- **EXERCISE DETAILS**
All the data should be repeated exactly. Any image in it is left out.
#### DATA TO EXAMINE ####
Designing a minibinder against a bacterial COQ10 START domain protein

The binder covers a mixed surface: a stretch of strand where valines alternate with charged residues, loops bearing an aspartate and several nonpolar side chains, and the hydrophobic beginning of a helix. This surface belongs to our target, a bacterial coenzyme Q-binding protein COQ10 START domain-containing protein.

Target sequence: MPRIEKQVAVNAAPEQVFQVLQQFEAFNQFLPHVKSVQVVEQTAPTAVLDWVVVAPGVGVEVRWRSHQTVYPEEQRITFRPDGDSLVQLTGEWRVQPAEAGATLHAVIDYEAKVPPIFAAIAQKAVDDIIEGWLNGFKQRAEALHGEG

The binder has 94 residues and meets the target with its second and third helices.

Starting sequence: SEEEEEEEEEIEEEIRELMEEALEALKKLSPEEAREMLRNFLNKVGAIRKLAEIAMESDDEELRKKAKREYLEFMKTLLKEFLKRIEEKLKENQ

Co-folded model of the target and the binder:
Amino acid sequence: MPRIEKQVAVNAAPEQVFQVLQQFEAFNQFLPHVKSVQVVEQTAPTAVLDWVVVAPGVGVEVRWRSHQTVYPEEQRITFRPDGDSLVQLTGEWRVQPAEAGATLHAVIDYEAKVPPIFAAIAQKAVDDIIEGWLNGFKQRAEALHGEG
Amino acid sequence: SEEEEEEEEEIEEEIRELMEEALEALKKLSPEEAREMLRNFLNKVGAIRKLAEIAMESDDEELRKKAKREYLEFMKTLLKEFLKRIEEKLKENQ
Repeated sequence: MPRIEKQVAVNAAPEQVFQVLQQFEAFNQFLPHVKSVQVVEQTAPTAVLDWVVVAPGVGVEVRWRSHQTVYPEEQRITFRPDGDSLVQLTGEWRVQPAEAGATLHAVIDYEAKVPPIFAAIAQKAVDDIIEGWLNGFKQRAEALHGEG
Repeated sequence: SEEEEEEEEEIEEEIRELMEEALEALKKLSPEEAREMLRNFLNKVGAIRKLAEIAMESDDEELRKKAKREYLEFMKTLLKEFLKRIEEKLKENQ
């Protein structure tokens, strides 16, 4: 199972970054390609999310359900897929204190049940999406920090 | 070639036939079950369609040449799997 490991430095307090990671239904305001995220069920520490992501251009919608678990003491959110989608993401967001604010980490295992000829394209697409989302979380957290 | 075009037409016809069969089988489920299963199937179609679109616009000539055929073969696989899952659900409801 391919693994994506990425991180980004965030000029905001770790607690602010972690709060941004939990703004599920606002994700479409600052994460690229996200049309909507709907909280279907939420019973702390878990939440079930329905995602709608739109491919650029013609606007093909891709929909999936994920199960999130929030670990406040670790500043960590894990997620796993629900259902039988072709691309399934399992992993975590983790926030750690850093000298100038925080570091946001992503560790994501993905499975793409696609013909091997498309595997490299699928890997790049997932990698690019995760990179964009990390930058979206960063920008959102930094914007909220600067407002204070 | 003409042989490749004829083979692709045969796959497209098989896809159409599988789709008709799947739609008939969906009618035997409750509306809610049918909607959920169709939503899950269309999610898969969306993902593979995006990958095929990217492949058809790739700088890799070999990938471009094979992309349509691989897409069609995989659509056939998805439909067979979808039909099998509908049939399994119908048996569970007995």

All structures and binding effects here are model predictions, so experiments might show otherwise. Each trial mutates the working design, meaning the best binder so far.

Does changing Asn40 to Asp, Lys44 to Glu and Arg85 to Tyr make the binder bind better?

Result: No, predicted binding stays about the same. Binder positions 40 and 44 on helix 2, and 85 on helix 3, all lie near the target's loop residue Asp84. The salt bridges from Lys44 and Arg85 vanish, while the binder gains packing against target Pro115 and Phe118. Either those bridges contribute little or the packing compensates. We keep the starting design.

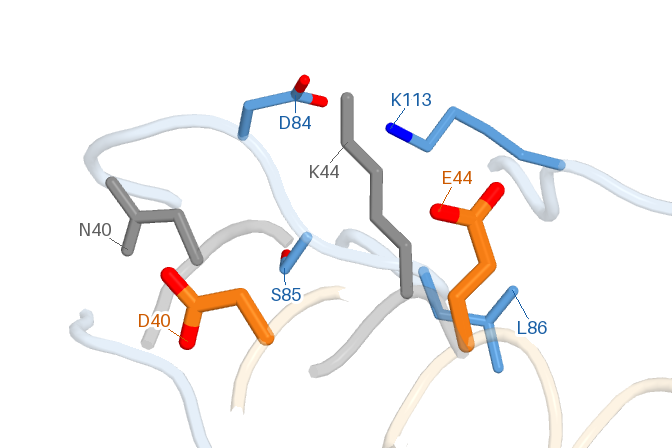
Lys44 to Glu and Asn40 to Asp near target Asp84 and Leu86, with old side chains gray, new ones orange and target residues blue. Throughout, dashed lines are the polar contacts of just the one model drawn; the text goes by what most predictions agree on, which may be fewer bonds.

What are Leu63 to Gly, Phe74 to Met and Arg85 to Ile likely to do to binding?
####
- **FINAL ANSWER**
Designing a minibinder against a bacterial COQ10 START domain protein

The binder covers a mixed surface: a stretch of strand where valines alternate with charged residues, loops bearing an aspartate and several nonpolar side chains, and the hydrophobic beginning of a helix. This surface belongs to our target, a bacterial coenzyme Q-binding protein COQ10 START domain-containing protein.

Target sequence: MPRIEKQVAVNAAPEQVFQVLQQFEAFNQFLPHVKSVQVVEQTAPTAVLDWVVVAPGVGVEVRWRSHQTVYPEEQRITFRPDGDSLVQLTGEWRVQPAEAGATLHAVIDYEAKVPPIFAAIAQKAVDDIIEGWLNGFKQRAEALHGEG

The binder has 94 residues and meets the target with its second and third helices.

Starting sequence: SEEEEEEEEEIEEEIRELMEEALEALKKLSPEEAREMLRNFLNKVGAIRKLAEIAMESDDEELRKKAKREYLEFMKTLLKEFLKRIEEKLKENQ

Co-folded model of the target and the binder:
Amino acid sequence: MPRIEKQVAVNAAPEQVFQVLQQFEAFNQFLPHVKSVQVVEQTAPTAVLDWVVVAPGVGVEVRWRSHQTVYPEEQRITFRPDGDSLVQLTGEWRVQPAEAGATLHAVIDYEAKVPPIFAAIAQKAVDDIIEGWLNGFKQRAEALHGEG
Amino acid sequence: SEEEEEEEEEIEEEIRELMEEALEALKKLSPEEAREMLRNFLNKVGAIRKLAEIAMESDDEELRKKAKREYLEFMKTLLKEFLKRIEEKLKENQ
Repeated sequence: MPRIEKQVAVNAAPEQVFQVLQQFEAFNQFLPHVKSVQVVEQTAPTAVLDWVVVAPGVGVEVRWRSHQTVYPEEQRITFRPDGDSLVQLTGEWRVQPAEAGATLHAVIDYEAKVPPIFAAIAQKAVDDIIEGWLNGFKQRAEALHGEG
Repeated sequence: SEEEEEEEEEIEEEIRELMEEALEALKKLSPEEAREMLRNFLNKVGAIRKLAEIAMESDDEELRKKAKREYLEFMKTLLKEFLKRIEEKLKENQ
């Protein structure tokens, strides 16, 4: 199972970054390609999310359900897929204190049940999406920090 | 070639036939079950369609040449799997 490991430095307090990671239904305001995220069920520490992501251009919608678990003491959110989608993401967001604010980490295992000829394209697409989302979380957290 | 075009037409016809069969089988489920299963199937179609679109616009000539055929073969696989899952659900409801 391919693994994506990425991180980004965030000029905001770790607690602010972690709060941004939990703004599920606002994700479409600052994460690229996200049309909507709907909280279907939420019973702390878990939440079930329905995602709608739109491919650029013609606007093909891709929909999936994920199960999130929030670990406040670790500043960590894990997620796993629900259902039988072709691309399934399992992993975590983790926030750690850093000298100038925080570091946001992503560790994501993905499975793409696609013909091997498309595997490299699928890997790049997932990698690019995760990179964009990390930058979206960063920008959102930094914007909220600067407002204070 | 003409042989490749004829083979692709045969796959497209098989896809159409599988789709008709799947739609008939969906009618035997409750509306809610049918909607959920169709939503899950269309999610898969969306993902593979995006990958095929990217492949058809790739700088890799070999990938471009094979992309349509691989897409069609995989659509056939998805439909067979979808039909099998509908049939399994119908048996569970007995």

All structures and binding effects here are model predictions, so experiments might show otherwise. Each trial mutates the working design, meaning the best binder so far.

Does changing Asn40 to Asp, Lys44 to Glu and Arg85 to Tyr make the binder bind better?

Result: No, predicted binding stays about the same. Binder positions 40 and 44 on helix 2, and 85 on helix 3, all lie near the target's loop residue Asp84. The salt bridges from Lys44 and Arg85 vanish, while the binder gains packing against target Pro115 and Phe118. Either those bridges contribute little or the packing compensates. We keep the starting design.

Lys44 to Glu and Asn40 to Asp near target Asp84 and Leu86, with old side chains gray, new ones orange and target residues blue. Throughout, dashed lines are the polar contacts of just the one model drawn; the text goes by what most predictions agree on, which may be fewer bonds.

What are Leu63 to Gly, Phe74 to Met and Arg85 to Ile likely to do to binding?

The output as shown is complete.